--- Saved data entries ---
■ ■ ■ ■ ■

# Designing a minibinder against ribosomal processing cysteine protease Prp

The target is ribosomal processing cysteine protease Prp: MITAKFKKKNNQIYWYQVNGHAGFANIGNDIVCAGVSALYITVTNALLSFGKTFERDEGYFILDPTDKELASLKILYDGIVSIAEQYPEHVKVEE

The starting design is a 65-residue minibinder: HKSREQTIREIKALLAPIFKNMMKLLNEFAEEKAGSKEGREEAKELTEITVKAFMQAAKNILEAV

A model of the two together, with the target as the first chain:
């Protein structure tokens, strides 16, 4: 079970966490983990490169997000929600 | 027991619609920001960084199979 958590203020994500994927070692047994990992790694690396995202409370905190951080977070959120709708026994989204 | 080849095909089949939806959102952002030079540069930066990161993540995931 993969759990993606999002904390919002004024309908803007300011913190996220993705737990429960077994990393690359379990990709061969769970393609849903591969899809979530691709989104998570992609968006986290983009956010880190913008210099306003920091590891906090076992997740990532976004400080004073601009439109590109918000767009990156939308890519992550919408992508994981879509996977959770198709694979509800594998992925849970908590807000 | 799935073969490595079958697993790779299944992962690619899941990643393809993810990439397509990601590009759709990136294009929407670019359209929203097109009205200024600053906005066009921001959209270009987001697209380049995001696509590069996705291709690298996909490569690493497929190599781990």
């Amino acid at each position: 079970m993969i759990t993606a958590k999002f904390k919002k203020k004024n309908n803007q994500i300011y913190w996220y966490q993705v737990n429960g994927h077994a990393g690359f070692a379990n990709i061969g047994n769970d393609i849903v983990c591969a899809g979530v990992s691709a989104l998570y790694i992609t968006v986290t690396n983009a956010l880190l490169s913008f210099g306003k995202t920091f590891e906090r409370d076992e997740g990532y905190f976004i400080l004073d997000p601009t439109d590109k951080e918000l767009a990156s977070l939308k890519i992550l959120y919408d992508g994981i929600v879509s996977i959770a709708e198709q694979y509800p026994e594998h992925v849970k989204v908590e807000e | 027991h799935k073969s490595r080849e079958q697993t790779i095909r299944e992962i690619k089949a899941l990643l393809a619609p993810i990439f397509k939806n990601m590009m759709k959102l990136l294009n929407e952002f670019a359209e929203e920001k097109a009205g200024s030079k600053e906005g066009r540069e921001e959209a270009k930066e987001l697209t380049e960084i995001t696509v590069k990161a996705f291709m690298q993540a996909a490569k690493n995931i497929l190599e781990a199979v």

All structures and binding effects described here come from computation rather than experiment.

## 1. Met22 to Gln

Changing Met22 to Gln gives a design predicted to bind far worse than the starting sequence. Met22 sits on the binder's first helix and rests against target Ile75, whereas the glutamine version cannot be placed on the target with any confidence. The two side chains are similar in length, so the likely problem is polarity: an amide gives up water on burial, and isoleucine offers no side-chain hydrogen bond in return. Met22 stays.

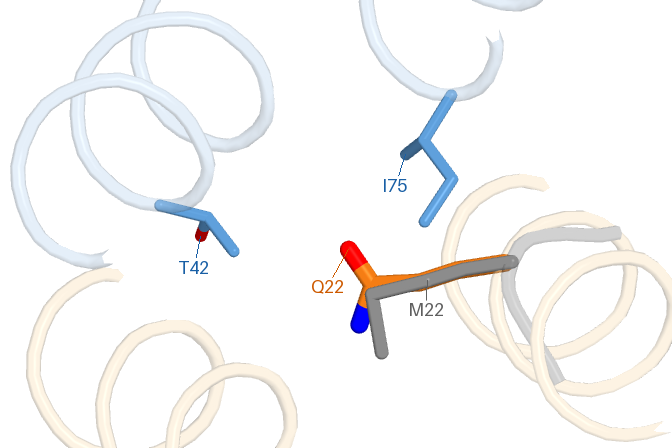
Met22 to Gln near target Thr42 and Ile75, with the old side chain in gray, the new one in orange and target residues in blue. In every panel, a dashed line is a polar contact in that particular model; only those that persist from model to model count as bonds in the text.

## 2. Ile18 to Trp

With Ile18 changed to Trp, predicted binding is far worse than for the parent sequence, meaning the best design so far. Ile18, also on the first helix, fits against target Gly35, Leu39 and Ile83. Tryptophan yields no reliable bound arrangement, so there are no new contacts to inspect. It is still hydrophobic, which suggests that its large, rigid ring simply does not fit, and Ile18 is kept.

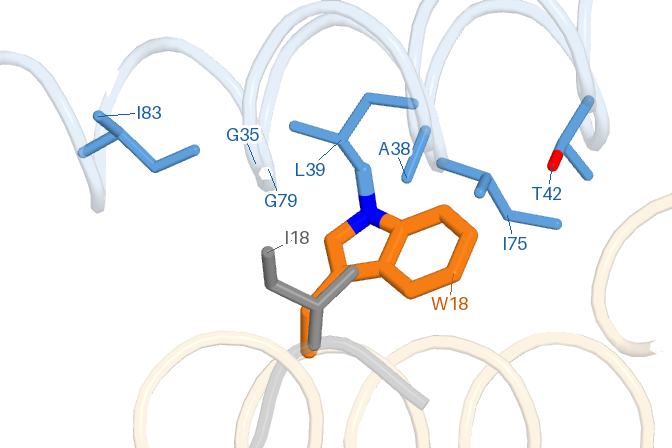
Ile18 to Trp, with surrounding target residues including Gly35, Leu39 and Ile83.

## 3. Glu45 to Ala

■ ■ ■ ■ ■

--- WHAT YOU SHOULD DO ---
Retype, exactly and in full, the lines above from the one containing "The target is" through the one containing "A model of the".

--- OUTPUT OF THE EXERCISE ---
The target is ribosomal processing cysteine protease Prp: MITAKFKKKNNQIYWYQVNGHAGFANIGNDIVCAGVSALYITVTNALLSFGKTFERDEGYFILDPTDKELASLKILYDGIVSIAEQYPEHVKVEE

The starting design is a 65-residue minibinder: HKSREQTIREIKALLAPIFKNMMKLLNEFAEEKAGSKEGREEAKELTEITVKAFMQAAKNILEAV

A model of the two together, with the target as the first chain:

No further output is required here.